Records supplied
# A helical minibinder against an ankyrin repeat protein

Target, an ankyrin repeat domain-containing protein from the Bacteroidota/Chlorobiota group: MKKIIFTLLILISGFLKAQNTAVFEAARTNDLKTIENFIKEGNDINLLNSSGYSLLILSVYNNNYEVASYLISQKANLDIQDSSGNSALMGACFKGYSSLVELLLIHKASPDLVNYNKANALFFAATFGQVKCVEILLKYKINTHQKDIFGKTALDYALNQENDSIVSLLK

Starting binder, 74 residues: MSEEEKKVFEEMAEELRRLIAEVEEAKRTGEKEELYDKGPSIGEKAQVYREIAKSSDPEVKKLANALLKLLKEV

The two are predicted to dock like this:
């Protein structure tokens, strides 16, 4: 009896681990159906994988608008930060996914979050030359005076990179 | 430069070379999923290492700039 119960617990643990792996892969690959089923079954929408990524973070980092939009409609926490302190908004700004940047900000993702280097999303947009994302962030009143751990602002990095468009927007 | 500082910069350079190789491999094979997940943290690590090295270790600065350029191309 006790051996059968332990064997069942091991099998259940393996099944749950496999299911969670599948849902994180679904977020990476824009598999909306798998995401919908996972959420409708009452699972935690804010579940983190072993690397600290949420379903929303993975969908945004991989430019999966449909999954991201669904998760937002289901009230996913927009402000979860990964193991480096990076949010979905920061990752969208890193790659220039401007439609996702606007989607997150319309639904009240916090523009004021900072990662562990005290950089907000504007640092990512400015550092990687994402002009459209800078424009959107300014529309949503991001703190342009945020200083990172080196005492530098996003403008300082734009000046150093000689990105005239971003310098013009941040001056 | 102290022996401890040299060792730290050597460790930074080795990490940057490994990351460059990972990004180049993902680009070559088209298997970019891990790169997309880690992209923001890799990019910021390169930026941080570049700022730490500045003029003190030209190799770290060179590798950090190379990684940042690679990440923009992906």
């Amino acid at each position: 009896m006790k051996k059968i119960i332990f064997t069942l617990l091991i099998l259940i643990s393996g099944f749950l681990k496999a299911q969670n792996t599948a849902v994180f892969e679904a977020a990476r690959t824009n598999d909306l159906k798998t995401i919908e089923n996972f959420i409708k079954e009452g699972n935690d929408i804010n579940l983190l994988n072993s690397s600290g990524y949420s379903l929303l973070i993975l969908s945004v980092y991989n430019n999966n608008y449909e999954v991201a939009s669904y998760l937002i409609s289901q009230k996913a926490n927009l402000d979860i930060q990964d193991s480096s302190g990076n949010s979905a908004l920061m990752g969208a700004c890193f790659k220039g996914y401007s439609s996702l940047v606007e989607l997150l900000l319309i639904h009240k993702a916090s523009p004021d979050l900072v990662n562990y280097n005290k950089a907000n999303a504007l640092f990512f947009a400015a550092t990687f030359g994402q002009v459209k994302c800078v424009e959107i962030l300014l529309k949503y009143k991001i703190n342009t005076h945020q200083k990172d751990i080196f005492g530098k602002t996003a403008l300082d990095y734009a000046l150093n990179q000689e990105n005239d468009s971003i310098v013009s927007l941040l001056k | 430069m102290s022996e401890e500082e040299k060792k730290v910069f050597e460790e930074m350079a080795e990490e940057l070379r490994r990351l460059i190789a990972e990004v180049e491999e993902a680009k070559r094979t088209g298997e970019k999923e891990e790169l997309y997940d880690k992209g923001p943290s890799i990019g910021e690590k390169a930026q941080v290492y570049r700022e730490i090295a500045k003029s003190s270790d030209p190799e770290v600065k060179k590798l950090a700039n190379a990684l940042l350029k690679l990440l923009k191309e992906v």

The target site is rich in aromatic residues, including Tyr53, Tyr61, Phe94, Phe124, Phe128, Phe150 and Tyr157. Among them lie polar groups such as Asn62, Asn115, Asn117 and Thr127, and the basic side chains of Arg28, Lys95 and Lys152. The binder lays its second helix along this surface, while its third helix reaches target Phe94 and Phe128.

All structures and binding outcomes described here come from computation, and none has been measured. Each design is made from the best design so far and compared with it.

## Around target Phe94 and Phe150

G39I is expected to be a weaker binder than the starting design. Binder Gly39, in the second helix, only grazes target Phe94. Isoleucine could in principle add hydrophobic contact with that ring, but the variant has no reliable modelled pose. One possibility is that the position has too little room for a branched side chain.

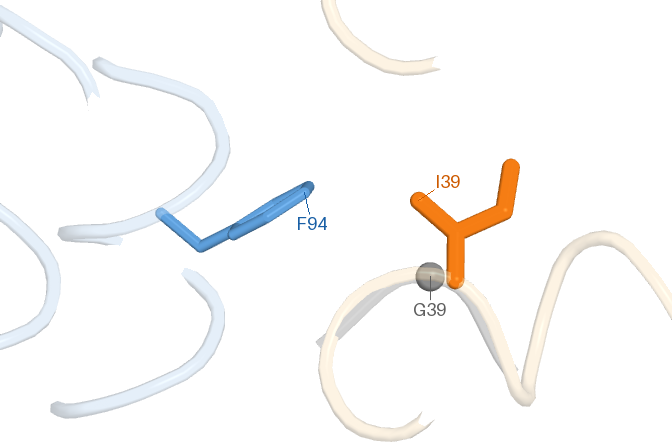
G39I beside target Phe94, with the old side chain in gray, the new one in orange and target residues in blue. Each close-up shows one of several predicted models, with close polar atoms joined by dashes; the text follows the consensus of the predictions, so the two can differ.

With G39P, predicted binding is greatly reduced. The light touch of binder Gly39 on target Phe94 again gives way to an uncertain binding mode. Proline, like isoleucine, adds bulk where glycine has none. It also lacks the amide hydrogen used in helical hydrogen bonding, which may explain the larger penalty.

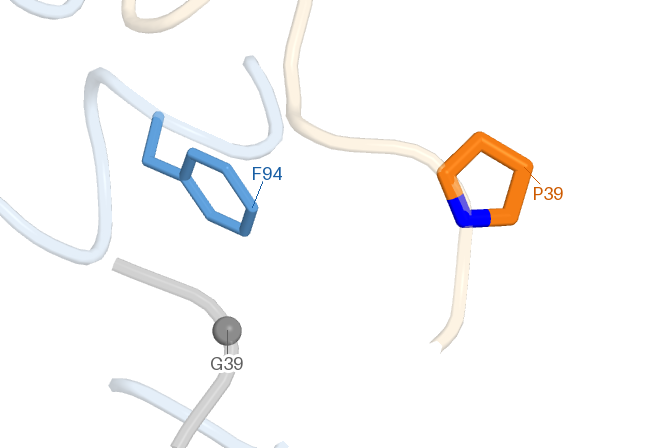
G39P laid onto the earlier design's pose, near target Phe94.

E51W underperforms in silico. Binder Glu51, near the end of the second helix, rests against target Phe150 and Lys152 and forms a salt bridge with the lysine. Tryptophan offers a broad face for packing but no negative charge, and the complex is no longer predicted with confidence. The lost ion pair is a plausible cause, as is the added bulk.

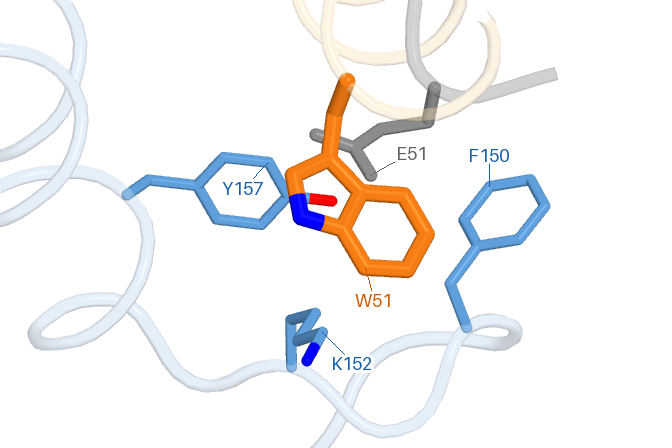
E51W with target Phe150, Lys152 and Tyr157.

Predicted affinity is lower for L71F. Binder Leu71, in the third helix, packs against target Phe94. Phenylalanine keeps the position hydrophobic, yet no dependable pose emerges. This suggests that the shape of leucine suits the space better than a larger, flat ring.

What is needed
When you find a line in the records that contains the word "binding", copy it.

Result for this exercise
All structures and binding outcomes described here come from computation, and none has been measured. Each design is made from the best design so far and compared with it.
With G39P, predicted binding is greatly reduced. The light touch of binder Gly39 on target Phe94 again gives way to an uncertain binding mode. Proline, like isoleucine, adds bulk where glycine has none. It also lacks the amide hydrogen used in helical hydrogen bonding, which may explain the larger penalty.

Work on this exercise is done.